■ WHAT NEEDS TO BE DONE
Only the pictures are dropped. Restate each line below word for word.

***** SUPPLIED ENTRIES *****

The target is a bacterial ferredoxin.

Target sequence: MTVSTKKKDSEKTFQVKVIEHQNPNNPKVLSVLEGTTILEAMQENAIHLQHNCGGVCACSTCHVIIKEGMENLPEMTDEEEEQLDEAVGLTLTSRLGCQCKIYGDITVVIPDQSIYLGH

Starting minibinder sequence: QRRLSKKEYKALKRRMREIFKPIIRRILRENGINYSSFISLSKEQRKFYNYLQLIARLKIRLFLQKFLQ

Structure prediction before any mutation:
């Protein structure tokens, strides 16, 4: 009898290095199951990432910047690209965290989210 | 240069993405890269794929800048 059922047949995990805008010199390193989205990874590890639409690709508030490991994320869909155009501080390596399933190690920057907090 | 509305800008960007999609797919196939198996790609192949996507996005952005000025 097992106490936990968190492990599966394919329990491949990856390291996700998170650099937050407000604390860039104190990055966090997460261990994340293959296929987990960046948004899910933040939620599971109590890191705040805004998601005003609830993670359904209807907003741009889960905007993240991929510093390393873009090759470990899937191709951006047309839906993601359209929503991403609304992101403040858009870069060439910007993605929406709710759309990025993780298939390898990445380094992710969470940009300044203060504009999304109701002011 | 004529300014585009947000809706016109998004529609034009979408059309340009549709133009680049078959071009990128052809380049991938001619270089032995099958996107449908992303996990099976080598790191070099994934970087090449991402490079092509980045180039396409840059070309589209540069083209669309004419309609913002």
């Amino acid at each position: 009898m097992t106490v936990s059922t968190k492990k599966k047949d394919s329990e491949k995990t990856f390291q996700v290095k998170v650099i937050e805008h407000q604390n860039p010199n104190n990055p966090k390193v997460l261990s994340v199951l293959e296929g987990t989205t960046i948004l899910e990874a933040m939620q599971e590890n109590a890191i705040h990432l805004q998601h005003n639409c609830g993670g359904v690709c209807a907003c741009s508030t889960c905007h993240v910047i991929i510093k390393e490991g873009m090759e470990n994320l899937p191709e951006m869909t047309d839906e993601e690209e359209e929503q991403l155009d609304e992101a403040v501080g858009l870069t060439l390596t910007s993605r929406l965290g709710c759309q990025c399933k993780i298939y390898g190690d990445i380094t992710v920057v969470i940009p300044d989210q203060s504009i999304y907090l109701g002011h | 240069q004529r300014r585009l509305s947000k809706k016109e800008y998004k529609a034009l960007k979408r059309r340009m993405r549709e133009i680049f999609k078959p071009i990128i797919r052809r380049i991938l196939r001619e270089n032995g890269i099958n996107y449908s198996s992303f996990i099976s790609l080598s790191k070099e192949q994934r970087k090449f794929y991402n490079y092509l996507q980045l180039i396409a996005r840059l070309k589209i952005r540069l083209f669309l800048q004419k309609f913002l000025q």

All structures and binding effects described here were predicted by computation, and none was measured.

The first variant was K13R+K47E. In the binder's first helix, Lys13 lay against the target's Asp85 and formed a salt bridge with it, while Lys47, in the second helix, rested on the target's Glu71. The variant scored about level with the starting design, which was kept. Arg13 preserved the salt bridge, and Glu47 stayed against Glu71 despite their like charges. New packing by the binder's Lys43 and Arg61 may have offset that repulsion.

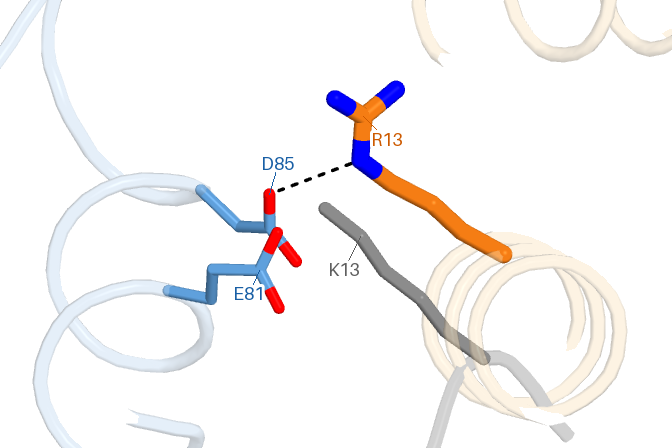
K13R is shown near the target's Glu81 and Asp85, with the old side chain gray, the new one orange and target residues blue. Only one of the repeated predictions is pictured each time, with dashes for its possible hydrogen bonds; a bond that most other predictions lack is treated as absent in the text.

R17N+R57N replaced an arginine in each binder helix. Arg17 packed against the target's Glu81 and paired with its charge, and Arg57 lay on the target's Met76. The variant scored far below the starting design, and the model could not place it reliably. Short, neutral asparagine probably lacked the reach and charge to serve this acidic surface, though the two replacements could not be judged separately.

*****

■ RESULT OF THIS EXERCISE
The target is a bacterial ferredoxin.

Target sequence: MTVSTKKKDSEKTFQVKVIEHQNPNNPKVLSVLEGTTILEAMQENAIHLQHNCGGVCACSTCHVIIKEGMENLPEMTDEEEEQLDEAVGLTLTSRLGCQCKIYGDITVVIPDQSIYLGH

Starting minibinder sequence: QRRLSKKEYKALKRRMREIFKPIIRRILRENGINYSSFISLSKEQRKFYNYLQLIARLKIRLFLQKFLQ

Structure prediction before any mutation:
């Protein structure tokens, strides 16, 4: 009898290095199951990432910047690209965290989210 | 240069993405890269794929800048 059922047949995990805008010199390193989205990874590890639409690709508030490991994320869909155009501080390596399933190690920057907090 | 509305800008960007999609797919196939198996790609192949996507996005952005000025 097992106490936990968190492990599966394919329990491949990856390291996700998170650099937050407000604390860039104190990055966090997460261990994340293959296929987990960046948004899910933040939620599971109590890191705040805004998601005003609830993670359904209807907003741009889960905007993240991929510093390393873009090759470990899937191709951006047309839906993601359209929503991403609304992101403040858009870069060439910007993605929406709710759309990025993780298939390898990445380094992710969470940009300044203060504009999304109701002011 | 004529300014585009947000809706016109998004529609034009979408059309340009549709133009680049078959071009990128052809380049991938001619270089032995099958996107449908992303996990099976080598790191070099994934970087090449991402490079092509980045180039396409840059070309589209540069083209669309004419309609913002």
């Amino acid at each position: 009898m097992t106490v936990s059922t968190k492990k599966k047949d394919s329990e491949k995990t990856f390291q996700v290095k998170v650099i937050e805008h407000q604390n860039p010199n104190n990055p966090k390193v997460l261990s994340v199951l293959e296929g987990t989205t960046i948004l899910e990874a933040m939620q599971e590890n109590a890191i705040h990432l805004q998601h005003n639409c609830g993670g359904v690709c209807a907003c741009s508030t889960c905007h993240v910047i991929i510093k390393e490991g873009m090759e470990n994320l899937p191709e951006m869909t047309d839906e993601e690209e359209e929503q991403l155009d609304e992101a403040v501080g858009l870069t060439l390596t910007s993605r929406l965290g709710c759309q990025c399933k993780i298939y390898g190690d990445i380094t992710v920057v969470i940009p300044d989210q203060s504009i999304y907090l109701g002011h | 240069q004529r300014r585009l509305s947000k809706k016109e800008y998004k529609a034009l960007k979408r059309r340009m993405r549709e133009i680049f999609k078959p071009i990128i797919r052809r380049i991938l196939r001619e270089n032995g890269i099958n996107y449908s198996s992303f996990i099976s790609l080598s790191k070099e192949q994934r970087k090449f794929y991402n490079y092509l996507q980045l180039i396409a996005r840059l070309k589209i952005r540069l083209f669309l800048q004419k309609f913002l000025q």

All structures and binding effects described here were predicted by computation, and none was measured.

The first variant was K13R+K47E. In the binder's first helix, Lys13 lay against the target's Asp85 and formed a salt bridge with it, while Lys47, in the second helix, rested on the target's Glu71. The variant scored about level with the starting design, which was kept. Arg13 preserved the salt bridge, and Glu47 stayed against Glu71 despite their like charges. New packing by the binder's Lys43 and Arg61 may have offset that repulsion.

K13R is shown near the target's Glu81 and Asp85, with the old side chain gray, the new one orange and target residues blue. Only one of the repeated predictions is pictured each time, with dashes for its possible hydrogen bonds; a bond that most other predictions lack is treated as absent in the text.

R17N+R57N replaced an arginine in each binder helix. Arg17 packed against the target's Glu81 and paired with its charge, and Arg57 lay on the target's Met76. The variant scored far below the starting design, and the model could not place it reliably. Short, neutral asparagine probably lacked the reach and charge to serve this acidic surface, though the two replacements could not be judged separately.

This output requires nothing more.